[Start of Attachment]

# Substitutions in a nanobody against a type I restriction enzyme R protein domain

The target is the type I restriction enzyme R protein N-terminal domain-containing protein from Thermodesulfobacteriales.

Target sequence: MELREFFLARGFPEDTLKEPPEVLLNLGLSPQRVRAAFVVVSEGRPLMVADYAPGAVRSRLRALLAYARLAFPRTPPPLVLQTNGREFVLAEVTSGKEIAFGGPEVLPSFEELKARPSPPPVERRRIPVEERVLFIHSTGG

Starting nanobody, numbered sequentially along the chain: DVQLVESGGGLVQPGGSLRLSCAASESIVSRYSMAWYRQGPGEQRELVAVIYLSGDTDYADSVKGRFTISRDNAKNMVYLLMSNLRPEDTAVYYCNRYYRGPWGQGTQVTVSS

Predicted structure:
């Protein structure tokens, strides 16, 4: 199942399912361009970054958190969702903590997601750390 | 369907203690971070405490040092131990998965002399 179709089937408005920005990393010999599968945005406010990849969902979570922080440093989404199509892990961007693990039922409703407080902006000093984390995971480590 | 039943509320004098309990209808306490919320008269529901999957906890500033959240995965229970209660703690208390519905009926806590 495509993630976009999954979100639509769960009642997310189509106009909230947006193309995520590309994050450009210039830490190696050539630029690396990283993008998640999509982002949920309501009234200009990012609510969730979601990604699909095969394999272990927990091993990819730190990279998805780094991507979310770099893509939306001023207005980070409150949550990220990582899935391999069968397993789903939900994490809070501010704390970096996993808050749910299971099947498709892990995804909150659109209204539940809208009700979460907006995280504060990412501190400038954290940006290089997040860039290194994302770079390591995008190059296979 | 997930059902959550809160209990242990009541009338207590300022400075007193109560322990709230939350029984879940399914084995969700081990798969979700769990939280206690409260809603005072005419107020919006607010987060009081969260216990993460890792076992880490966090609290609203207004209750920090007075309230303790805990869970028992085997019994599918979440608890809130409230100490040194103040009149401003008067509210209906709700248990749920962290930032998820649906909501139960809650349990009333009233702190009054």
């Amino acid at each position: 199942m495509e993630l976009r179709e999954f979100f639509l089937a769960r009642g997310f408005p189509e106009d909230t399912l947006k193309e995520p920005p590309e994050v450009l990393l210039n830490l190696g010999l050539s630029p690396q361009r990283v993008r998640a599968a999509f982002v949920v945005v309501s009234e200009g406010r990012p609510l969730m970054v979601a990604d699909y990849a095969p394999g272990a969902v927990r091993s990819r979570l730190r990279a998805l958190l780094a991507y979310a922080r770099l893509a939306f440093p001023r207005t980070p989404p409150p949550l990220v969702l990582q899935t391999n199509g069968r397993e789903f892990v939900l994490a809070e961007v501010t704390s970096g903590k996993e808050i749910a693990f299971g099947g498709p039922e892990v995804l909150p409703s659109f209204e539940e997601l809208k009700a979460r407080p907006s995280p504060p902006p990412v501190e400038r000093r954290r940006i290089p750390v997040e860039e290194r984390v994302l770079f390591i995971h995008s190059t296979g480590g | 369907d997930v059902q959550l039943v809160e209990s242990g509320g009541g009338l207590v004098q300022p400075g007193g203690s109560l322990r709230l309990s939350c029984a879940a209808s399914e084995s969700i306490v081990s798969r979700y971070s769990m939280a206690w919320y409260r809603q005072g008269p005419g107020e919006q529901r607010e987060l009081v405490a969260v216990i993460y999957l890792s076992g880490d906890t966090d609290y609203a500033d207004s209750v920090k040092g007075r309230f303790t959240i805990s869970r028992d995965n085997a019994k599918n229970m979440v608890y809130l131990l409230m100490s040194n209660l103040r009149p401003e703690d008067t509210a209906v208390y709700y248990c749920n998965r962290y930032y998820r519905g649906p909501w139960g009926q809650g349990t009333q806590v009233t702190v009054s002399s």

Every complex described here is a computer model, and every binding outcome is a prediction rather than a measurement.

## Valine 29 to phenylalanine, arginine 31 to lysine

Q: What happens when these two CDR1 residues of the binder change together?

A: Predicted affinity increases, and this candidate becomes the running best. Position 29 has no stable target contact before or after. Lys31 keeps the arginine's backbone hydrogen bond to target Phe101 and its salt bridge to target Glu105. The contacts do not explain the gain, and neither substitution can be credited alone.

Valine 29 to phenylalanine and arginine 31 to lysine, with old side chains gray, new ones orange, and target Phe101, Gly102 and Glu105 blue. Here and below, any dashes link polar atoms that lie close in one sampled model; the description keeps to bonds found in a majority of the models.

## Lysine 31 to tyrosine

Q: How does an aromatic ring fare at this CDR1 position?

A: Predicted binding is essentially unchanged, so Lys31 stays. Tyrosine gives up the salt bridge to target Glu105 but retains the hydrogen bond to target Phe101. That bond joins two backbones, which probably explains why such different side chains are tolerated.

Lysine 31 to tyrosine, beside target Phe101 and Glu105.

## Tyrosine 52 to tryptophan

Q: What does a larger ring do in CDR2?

[End of Attachment]
[Start of Attachment]

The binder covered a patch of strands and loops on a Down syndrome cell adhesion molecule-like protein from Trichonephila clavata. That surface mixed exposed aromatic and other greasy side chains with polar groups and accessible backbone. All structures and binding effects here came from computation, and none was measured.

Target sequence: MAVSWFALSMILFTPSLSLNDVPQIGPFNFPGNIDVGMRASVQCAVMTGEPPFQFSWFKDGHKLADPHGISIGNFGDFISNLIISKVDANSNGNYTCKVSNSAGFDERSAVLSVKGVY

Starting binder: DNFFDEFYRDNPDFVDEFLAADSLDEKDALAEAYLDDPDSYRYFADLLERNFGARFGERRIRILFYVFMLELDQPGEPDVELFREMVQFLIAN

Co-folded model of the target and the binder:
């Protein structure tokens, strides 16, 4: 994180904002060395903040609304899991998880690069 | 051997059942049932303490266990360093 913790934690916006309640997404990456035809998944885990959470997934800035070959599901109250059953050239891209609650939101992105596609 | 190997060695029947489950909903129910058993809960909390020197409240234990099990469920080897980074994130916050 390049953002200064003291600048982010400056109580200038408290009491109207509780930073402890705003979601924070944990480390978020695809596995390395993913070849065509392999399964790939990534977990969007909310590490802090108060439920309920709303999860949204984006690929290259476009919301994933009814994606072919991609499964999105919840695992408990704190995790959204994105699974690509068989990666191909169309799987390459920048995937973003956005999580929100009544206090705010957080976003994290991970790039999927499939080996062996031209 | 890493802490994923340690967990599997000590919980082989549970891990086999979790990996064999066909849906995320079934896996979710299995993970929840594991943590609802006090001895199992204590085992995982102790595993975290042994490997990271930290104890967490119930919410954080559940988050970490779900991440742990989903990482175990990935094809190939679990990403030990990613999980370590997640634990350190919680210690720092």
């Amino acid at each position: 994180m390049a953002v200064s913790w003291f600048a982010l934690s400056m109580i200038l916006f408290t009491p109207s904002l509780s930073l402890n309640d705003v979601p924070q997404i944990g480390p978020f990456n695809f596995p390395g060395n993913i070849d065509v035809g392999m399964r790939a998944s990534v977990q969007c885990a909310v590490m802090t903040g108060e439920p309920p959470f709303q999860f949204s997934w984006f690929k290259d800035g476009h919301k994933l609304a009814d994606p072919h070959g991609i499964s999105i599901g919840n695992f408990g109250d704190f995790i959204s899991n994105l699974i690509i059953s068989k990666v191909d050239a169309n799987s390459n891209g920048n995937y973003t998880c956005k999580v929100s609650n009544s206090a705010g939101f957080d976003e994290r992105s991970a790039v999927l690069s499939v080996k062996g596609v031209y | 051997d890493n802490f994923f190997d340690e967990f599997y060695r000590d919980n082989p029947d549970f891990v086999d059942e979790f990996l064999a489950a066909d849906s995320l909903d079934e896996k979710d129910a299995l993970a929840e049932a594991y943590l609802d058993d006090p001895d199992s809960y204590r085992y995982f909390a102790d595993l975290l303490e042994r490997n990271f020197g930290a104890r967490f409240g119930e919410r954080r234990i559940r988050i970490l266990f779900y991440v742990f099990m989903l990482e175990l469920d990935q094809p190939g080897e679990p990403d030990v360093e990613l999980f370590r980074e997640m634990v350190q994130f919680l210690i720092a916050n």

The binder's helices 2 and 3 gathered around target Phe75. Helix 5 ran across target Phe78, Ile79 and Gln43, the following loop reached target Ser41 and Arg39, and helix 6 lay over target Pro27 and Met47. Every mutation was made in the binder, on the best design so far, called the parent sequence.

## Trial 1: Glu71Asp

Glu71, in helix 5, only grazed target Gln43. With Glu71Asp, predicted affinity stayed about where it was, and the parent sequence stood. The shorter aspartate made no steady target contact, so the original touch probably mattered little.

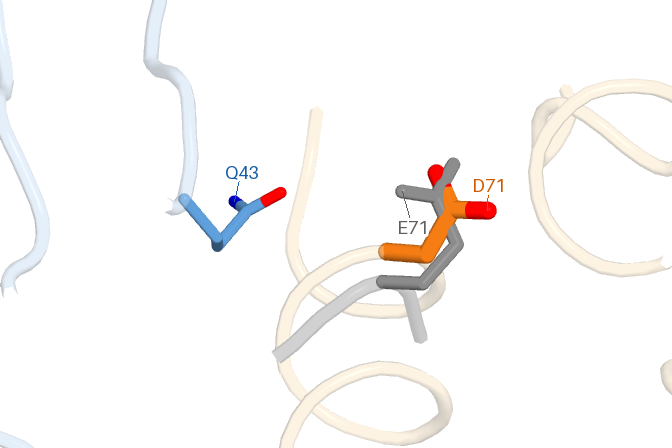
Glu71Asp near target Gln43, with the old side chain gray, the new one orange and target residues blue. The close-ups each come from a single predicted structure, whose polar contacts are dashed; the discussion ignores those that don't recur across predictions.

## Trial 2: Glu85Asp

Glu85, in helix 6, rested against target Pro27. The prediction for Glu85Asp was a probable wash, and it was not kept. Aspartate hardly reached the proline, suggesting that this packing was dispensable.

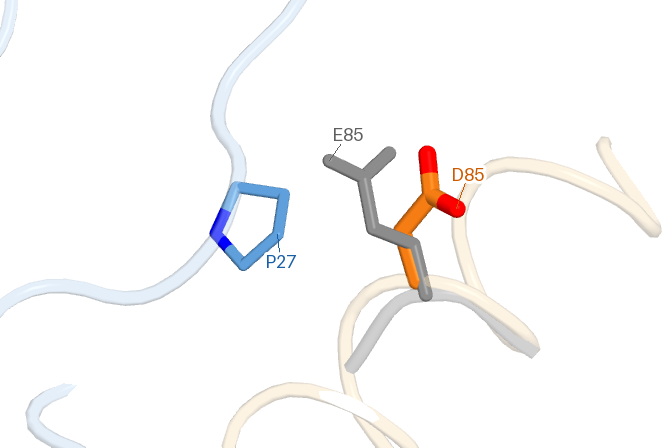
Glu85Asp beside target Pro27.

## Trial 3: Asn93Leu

[End of Attachment]

• _ASSIGNMENT_
Given the data above, transcribe exactly the lines from the one containing "The binder covered" down to the one containing "Co-folded model of", and no others.

• _TASK RESPONSE_
The binder covered a patch of strands and loops on a Down syndrome cell adhesion molecule-like protein from Trichonephila clavata. That surface mixed exposed aromatic and other greasy side chains with polar groups and accessible backbone. All structures and binding effects here came from computation, and none was measured.

Target sequence: MAVSWFALSMILFTPSLSLNDVPQIGPFNFPGNIDVGMRASVQCAVMTGEPPFQFSWFKDGHKLADPHGISIGNFGDFISNLIISKVDANSNGNYTCKVSNSAGFDERSAVLSVKGVY

Starting binder: DNFFDEFYRDNPDFVDEFLAADSLDEKDALAEAYLDDPDSYRYFADLLERNFGARFGERRIRILFYVFMLELDQPGEPDVELFREMVQFLIAN

Co-folded model of the target and the binder:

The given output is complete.